__Task statement__: In the data below, find each line carrying the string "meets" and copy it out.

(Stored items from a collection)
>>>

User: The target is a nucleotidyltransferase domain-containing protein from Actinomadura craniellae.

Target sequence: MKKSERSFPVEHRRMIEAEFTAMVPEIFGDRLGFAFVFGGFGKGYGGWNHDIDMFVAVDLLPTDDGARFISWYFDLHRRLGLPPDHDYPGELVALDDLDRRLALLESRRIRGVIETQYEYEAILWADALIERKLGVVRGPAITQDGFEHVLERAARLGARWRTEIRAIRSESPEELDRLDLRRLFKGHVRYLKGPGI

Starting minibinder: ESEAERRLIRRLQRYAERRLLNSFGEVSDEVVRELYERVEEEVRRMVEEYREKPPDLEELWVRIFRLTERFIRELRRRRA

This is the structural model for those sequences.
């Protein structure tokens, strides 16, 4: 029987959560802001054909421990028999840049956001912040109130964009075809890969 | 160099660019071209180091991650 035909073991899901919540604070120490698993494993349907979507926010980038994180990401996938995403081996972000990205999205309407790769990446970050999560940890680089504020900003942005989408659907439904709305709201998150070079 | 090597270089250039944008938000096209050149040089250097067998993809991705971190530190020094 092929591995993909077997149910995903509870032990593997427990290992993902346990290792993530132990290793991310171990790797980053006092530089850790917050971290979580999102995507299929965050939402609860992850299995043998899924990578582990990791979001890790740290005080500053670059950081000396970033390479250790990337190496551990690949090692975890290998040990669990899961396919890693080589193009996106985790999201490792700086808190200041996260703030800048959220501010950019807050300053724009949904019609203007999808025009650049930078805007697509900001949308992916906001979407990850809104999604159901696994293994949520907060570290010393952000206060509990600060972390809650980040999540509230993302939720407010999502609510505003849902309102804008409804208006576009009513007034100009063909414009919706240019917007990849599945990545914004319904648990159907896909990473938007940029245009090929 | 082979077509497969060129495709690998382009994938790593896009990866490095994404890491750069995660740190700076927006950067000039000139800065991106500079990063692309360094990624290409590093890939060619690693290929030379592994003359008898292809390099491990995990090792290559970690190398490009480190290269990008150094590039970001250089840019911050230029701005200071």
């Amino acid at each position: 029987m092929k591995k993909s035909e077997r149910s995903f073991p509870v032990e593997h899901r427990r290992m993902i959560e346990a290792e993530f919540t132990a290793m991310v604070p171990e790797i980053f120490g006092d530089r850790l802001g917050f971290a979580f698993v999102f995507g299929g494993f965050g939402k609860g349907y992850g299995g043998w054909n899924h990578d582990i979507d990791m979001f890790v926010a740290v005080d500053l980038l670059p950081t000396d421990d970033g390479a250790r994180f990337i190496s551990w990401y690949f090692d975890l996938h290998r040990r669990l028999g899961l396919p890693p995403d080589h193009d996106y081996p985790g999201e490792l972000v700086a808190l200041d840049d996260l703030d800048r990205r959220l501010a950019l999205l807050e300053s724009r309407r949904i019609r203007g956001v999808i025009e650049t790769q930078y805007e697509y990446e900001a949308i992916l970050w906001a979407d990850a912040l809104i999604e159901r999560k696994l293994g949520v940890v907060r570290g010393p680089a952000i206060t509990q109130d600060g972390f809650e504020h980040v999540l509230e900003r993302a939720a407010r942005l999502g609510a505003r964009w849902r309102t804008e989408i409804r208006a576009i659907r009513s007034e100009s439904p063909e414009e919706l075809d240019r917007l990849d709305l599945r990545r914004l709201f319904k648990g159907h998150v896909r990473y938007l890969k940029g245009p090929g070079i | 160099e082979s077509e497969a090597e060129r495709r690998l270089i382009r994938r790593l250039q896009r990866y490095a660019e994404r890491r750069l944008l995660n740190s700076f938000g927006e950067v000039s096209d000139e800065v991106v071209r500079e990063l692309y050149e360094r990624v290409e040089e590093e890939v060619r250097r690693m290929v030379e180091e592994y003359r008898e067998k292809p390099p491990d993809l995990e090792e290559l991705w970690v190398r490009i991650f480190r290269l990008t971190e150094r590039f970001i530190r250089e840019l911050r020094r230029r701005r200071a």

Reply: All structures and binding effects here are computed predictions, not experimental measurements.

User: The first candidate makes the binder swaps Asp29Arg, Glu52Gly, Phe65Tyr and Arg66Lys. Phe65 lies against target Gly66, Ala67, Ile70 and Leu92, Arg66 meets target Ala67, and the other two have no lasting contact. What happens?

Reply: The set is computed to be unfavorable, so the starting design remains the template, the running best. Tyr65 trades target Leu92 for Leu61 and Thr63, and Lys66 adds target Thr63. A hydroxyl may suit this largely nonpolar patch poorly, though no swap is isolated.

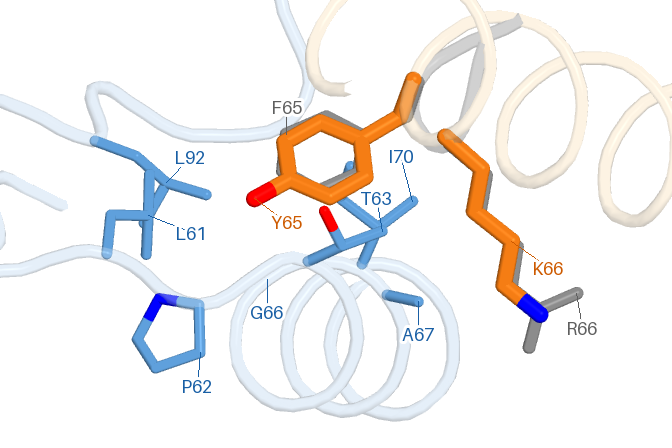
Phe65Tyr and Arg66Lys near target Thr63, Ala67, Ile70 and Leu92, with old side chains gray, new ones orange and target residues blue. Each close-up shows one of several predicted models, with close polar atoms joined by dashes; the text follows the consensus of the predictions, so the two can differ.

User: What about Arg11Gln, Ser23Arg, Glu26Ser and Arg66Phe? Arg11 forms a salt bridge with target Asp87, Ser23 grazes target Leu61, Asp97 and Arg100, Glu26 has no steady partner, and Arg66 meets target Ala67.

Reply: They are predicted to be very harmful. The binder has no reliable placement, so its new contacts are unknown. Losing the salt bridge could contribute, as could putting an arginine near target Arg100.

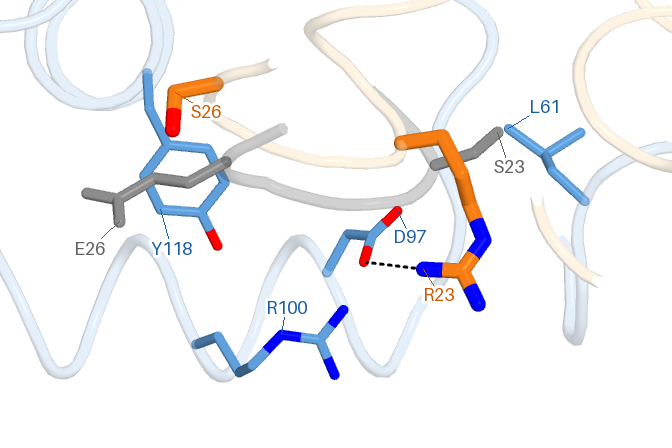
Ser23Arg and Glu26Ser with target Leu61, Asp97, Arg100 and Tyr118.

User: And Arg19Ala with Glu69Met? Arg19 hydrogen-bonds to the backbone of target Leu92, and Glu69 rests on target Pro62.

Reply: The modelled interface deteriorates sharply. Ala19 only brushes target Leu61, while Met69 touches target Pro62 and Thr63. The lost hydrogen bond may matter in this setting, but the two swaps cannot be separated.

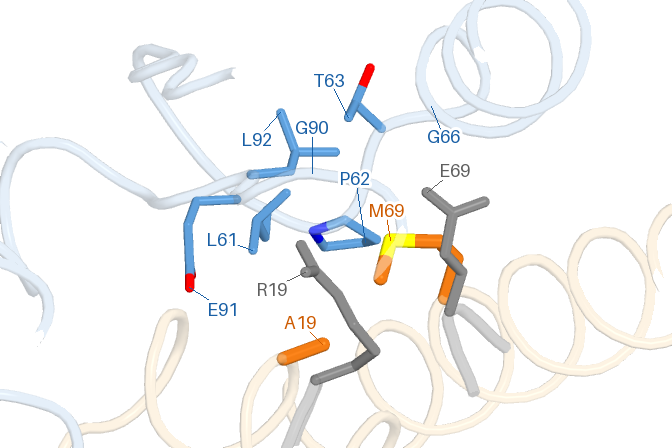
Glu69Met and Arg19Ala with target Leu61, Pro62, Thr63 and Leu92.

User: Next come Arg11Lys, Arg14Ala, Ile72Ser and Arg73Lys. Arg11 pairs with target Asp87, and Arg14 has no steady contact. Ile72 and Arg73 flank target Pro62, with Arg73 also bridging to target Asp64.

<<<

__Problem solution__:
User: The first candidate makes the binder swaps Asp29Arg, Glu52Gly, Phe65Tyr and Arg66Lys. Phe65 lies against target Gly66, Ala67, Ile70 and Leu92, Arg66 meets target Ala67, and the other two have no lasting contact. What happens?
User: What about Arg11Gln, Ser23Arg, Glu26Ser and Arg66Phe? Arg11 forms a salt bridge with target Asp87, Ser23 grazes target Leu61, Asp97 and Arg100, Glu26 has no steady partner, and Arg66 meets target Ala67.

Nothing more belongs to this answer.